EXERCISE INSTRUCTIONS: Only the lines below starting at the one containing "## 1. HC 31, HC 52 and LC 91" and ending at the one containing "Prediction: Modelled affinity" belong in the answer, each copied exactly.

SUPPLIED DATA section start

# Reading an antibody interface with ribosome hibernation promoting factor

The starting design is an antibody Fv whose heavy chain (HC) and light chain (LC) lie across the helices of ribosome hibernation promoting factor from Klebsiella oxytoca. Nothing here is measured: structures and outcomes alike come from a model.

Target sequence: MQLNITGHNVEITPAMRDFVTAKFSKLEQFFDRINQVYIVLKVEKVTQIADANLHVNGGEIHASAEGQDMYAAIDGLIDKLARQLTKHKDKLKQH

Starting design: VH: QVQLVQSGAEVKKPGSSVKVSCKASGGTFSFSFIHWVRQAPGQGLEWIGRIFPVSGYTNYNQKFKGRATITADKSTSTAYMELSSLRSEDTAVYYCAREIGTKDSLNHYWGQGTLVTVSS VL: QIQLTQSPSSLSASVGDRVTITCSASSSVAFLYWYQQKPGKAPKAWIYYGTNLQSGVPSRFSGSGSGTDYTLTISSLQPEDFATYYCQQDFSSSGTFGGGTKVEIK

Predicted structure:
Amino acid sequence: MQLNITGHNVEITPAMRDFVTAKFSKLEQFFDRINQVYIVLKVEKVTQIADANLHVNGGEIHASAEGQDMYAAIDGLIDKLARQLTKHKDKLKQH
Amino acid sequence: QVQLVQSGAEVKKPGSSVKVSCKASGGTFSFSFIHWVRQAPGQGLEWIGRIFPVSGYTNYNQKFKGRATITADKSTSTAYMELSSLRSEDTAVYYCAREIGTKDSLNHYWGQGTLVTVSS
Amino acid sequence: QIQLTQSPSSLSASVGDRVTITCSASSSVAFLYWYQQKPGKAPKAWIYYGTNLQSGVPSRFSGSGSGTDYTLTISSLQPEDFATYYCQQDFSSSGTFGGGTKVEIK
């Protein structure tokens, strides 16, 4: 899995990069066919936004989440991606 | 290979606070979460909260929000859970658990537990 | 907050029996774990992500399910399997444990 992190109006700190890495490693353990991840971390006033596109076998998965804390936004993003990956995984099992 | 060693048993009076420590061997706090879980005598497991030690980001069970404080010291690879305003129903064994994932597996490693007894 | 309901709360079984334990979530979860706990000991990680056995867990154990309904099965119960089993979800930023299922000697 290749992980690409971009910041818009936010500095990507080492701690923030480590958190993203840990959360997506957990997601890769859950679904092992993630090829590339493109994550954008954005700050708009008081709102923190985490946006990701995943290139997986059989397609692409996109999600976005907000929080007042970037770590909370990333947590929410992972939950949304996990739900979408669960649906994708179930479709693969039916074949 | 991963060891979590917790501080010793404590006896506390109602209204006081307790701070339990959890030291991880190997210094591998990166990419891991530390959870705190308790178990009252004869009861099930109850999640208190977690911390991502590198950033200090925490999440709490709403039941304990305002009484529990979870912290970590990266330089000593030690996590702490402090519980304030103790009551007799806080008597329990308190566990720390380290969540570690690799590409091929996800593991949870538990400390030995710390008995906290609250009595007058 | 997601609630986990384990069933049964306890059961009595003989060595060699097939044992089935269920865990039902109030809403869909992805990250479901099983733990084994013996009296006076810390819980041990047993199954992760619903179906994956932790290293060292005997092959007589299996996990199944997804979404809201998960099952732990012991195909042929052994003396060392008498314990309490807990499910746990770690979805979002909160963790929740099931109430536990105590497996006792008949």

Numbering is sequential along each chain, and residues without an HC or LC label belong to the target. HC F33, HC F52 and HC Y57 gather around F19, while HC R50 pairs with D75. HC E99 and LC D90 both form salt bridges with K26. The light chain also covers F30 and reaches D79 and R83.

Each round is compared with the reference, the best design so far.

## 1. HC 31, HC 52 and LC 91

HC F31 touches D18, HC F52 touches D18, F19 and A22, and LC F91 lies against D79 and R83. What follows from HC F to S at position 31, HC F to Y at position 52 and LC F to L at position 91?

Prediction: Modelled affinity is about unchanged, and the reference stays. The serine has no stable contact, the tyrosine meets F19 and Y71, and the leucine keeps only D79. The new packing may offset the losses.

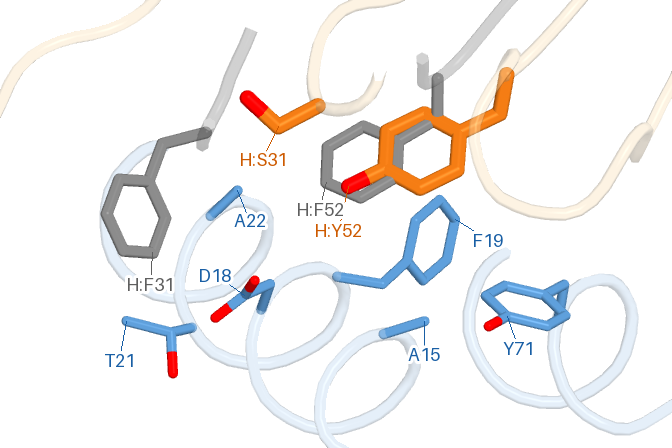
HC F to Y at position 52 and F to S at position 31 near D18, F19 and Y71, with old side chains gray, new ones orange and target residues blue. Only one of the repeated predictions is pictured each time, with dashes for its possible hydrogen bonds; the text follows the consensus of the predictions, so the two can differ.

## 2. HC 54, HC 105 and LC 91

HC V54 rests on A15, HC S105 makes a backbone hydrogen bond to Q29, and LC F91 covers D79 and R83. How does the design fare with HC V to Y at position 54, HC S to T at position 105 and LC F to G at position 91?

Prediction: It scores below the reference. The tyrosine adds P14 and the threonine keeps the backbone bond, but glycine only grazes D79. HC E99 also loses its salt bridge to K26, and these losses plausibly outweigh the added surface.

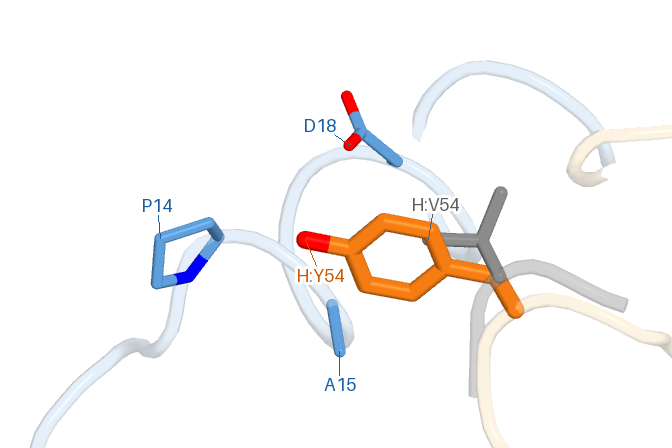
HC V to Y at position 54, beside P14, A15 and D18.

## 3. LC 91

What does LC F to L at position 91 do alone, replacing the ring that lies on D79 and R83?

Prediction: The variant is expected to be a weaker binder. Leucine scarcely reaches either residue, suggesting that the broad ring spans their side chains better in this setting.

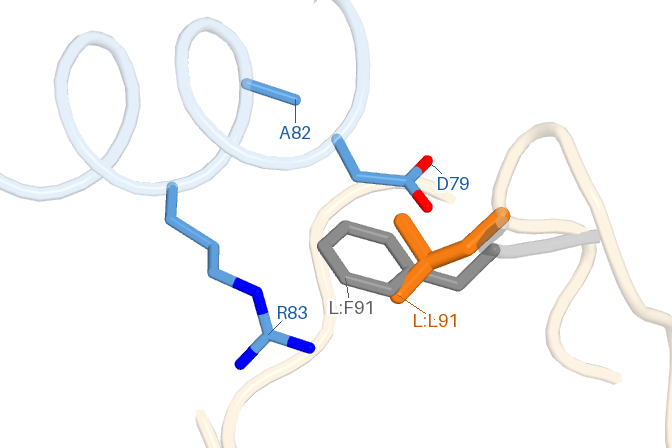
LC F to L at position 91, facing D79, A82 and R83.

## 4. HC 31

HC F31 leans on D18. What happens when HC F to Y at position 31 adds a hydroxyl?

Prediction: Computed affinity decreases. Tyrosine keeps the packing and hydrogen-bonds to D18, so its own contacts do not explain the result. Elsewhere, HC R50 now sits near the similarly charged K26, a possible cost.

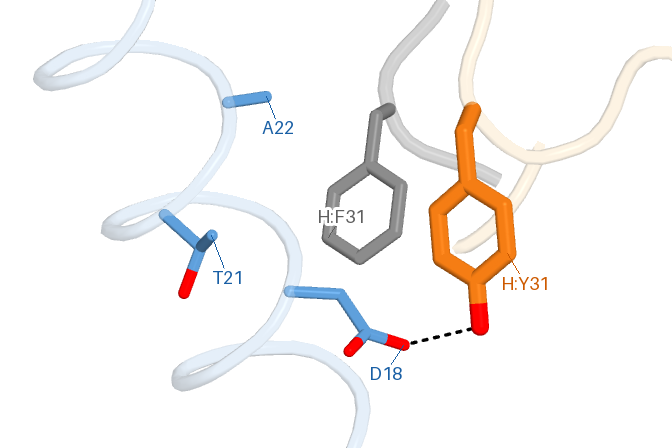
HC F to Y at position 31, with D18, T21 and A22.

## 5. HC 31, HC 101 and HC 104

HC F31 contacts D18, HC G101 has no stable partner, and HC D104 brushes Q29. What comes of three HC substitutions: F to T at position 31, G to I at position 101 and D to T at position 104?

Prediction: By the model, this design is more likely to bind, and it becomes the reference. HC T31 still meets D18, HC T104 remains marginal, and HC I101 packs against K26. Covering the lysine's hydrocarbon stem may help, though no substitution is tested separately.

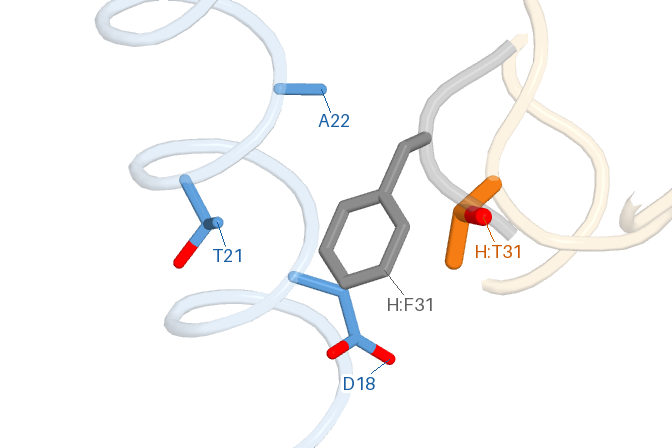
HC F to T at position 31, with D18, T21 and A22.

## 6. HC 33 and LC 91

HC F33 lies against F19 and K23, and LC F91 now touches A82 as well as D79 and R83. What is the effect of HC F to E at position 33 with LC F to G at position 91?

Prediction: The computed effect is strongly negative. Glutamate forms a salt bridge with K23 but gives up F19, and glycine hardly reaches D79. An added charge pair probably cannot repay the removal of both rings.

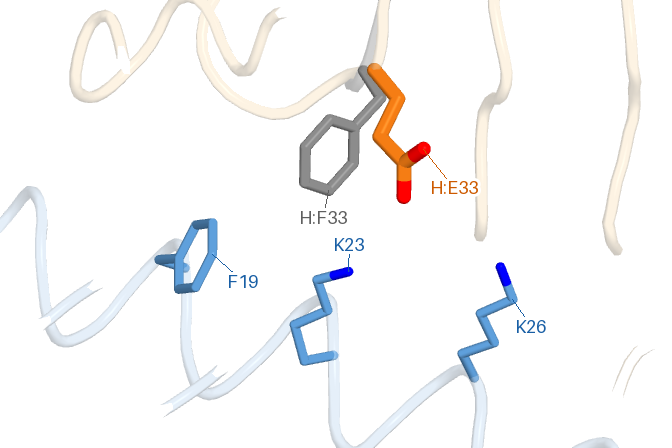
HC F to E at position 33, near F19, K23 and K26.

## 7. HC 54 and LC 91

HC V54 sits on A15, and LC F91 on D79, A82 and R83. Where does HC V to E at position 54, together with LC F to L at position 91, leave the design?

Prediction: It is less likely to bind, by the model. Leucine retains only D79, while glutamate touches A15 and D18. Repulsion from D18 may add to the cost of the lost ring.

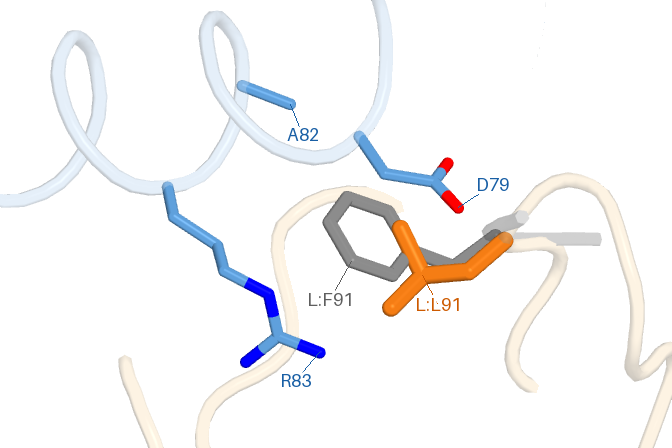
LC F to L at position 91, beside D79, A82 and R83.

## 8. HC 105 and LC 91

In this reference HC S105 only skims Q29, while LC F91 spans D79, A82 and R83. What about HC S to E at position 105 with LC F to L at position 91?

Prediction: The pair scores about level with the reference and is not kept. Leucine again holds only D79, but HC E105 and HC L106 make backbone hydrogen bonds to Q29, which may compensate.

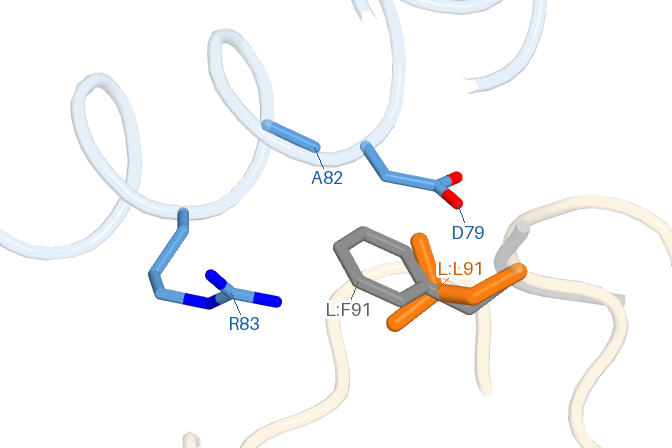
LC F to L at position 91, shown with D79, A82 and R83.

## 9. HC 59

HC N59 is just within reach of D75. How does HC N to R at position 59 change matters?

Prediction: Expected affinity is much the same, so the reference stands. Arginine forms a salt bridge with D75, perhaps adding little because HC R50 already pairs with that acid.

SUPPLIED DATA section end

TASK ANSWER:
## 1. HC 31, HC 52 and LC 91

HC F31 touches D18, HC F52 touches D18, F19 and A22, and LC F91 lies against D79 and R83. What follows from HC F to S at position 31, HC F to Y at position 52 and LC F to L at position 91?

Prediction: Modelled affinity is about unchanged, and the reference stays. The serine has no stable contact, the tyrosine meets F19 and Y71, and the leucine keeps only D79. The new packing may offset the losses.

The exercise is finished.